AIDA’s AI agents can act as intelligent buffers. They can review incoming documents, detect anomalies, route items appropriately, support validation and initiate the next step in the workflow. Instead of letting every irregularity hit the operational core directly, agents help contain variation and keep work moving.
This is not only about efficiency. It is about resilience and scalability.
Managing interdependence across workflows
Another major contribution of Organizations in Action is Thompson’s view of interdependence. Some work can be standardised. Some needs sequencing. Some requires continuous mutual adjustment between teams and functions.
That matters enormously in document-driven operations.
A process may look linear on paper: receive, extract, validate, approve, archive. In practice, many workflows are far more interconnected.

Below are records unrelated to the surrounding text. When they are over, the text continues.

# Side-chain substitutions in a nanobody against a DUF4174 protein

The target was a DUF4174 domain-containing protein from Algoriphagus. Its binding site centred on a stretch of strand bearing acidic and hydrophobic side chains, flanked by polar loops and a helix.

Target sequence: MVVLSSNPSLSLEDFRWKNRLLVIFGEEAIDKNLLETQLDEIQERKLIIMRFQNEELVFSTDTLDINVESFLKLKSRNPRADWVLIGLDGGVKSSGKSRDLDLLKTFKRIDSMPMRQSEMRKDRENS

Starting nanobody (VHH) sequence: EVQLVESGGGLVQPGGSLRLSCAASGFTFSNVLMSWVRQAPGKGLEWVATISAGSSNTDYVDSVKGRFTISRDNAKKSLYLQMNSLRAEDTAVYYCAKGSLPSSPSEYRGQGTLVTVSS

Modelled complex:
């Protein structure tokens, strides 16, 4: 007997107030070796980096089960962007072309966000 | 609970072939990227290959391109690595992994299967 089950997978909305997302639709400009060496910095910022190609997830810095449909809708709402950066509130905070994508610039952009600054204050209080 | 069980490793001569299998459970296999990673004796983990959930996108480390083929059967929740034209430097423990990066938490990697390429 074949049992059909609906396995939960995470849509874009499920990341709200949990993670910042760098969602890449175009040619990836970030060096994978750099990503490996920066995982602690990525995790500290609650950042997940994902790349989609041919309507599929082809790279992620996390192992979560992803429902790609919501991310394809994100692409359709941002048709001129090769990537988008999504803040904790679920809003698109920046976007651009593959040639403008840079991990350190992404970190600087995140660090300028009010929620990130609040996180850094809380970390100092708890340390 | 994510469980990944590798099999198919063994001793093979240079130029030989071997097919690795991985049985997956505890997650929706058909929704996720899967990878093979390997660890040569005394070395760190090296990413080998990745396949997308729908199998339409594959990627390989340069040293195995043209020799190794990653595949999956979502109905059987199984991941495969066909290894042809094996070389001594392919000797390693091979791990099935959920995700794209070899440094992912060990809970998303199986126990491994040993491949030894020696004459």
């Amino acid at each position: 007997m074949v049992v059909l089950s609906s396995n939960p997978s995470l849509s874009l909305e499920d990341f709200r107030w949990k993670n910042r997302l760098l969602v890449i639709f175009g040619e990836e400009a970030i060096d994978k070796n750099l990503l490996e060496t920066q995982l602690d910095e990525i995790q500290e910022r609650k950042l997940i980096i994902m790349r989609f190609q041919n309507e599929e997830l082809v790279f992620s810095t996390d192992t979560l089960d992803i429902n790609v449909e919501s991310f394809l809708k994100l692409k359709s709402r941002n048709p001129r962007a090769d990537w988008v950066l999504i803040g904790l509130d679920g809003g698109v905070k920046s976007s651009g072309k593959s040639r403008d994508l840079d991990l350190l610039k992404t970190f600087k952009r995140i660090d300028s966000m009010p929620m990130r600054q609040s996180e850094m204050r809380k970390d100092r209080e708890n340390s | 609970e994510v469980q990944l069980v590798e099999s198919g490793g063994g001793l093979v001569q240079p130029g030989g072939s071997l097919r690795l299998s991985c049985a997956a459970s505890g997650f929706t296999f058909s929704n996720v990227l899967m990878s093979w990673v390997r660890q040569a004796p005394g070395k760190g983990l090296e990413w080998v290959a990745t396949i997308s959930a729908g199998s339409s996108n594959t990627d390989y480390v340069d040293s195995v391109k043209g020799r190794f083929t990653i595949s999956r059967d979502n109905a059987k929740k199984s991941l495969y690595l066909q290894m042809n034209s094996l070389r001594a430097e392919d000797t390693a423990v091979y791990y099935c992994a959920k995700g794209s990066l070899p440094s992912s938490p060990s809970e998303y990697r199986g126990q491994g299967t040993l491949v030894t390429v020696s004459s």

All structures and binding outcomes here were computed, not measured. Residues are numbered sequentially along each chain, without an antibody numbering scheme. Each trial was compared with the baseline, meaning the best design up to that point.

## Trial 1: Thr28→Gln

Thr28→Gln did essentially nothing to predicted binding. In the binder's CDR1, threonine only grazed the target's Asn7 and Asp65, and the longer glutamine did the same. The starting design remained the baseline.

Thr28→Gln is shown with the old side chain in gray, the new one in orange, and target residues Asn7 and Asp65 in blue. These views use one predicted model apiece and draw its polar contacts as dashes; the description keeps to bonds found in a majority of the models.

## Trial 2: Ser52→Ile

A delivery note affects an invoice. A contract affects compliance. A payment status affects customer communication. A discrepancy may require coordination between finance, operations, procurement and account management.
This is where AI agents become especially valuable.
AIDA’s AI agents can operate across steps, systems and decision points. Rather than treating each document as an isolated file, they can support a broader flow of coordinated action: linking information, supporting decisions, triggering follow-ups and helping different parts of the organisation stay aligned.
In Thompson’s terms, they help where standardisation alone is no longer enough.
From passive processing to action-taking
Many automation tools are good at extracting data but not at acting on it. They process information, yet still rely on a person to interpret what matters and decide what should happen next.
AIDA’s AI agents move beyond that model.
They can help understand the meaning of a document in context, determine the next step, support communications and initiate downstream actions. That shift matters because organisations do not only need faster processing. They need systems that can contribute to operational decision-making while remaining aligned with business rules, governance and human oversight.
This is one of the clearest ways agentic AI strengthens modern operations: it helps organisations become more adaptive without losing control.
Boundary-spanning in a document-driven world
Thompson also emphasized the importance of functions that connect the organisation to the outside world. These “boundary-spanning” activities deal with customers, suppliers, partners and other external pressures so that internal operations are not constantly destabilised.
Today, many of those interactions are document-led. Orders, invoices, claims, contracts, delivery notes, approvals and related communications all move across organisational boundaries.
AIDA’s AI agents can help manage this layer too. They can reduce friction, improve responsiveness, support follow-up actions and maintain flow between internal teams and external stakeholders.
That is not just automation. It is organisational coordination.
Why this matters now
What makes AIDA’s AI agents powerful is not simply that they are intelligent. It is that they fit the real needs of modern organisations.
Businesses need more than better document management and faster document processing. They need systems that help them operate with more consistency, flexibility and control in environments that are increasingly dynamic. They need technology that supports both structure and adaptation.
That is exactly where AIDA’s AI agents fit, building upon our solid intelligent document processing (IDP) and optimal character recognition (OCR) foundations.
Seen through the lens of Organizations in Action, agentic AI is not a break from sound organisational thinking. It is a natural extension of it.
The tools have changed. The challenge has not.
Organisations still need to protect their core, coordinate interdependent work and adapt to uncertainty without losing control. AIDA’s AI agents are designed to help make that possible.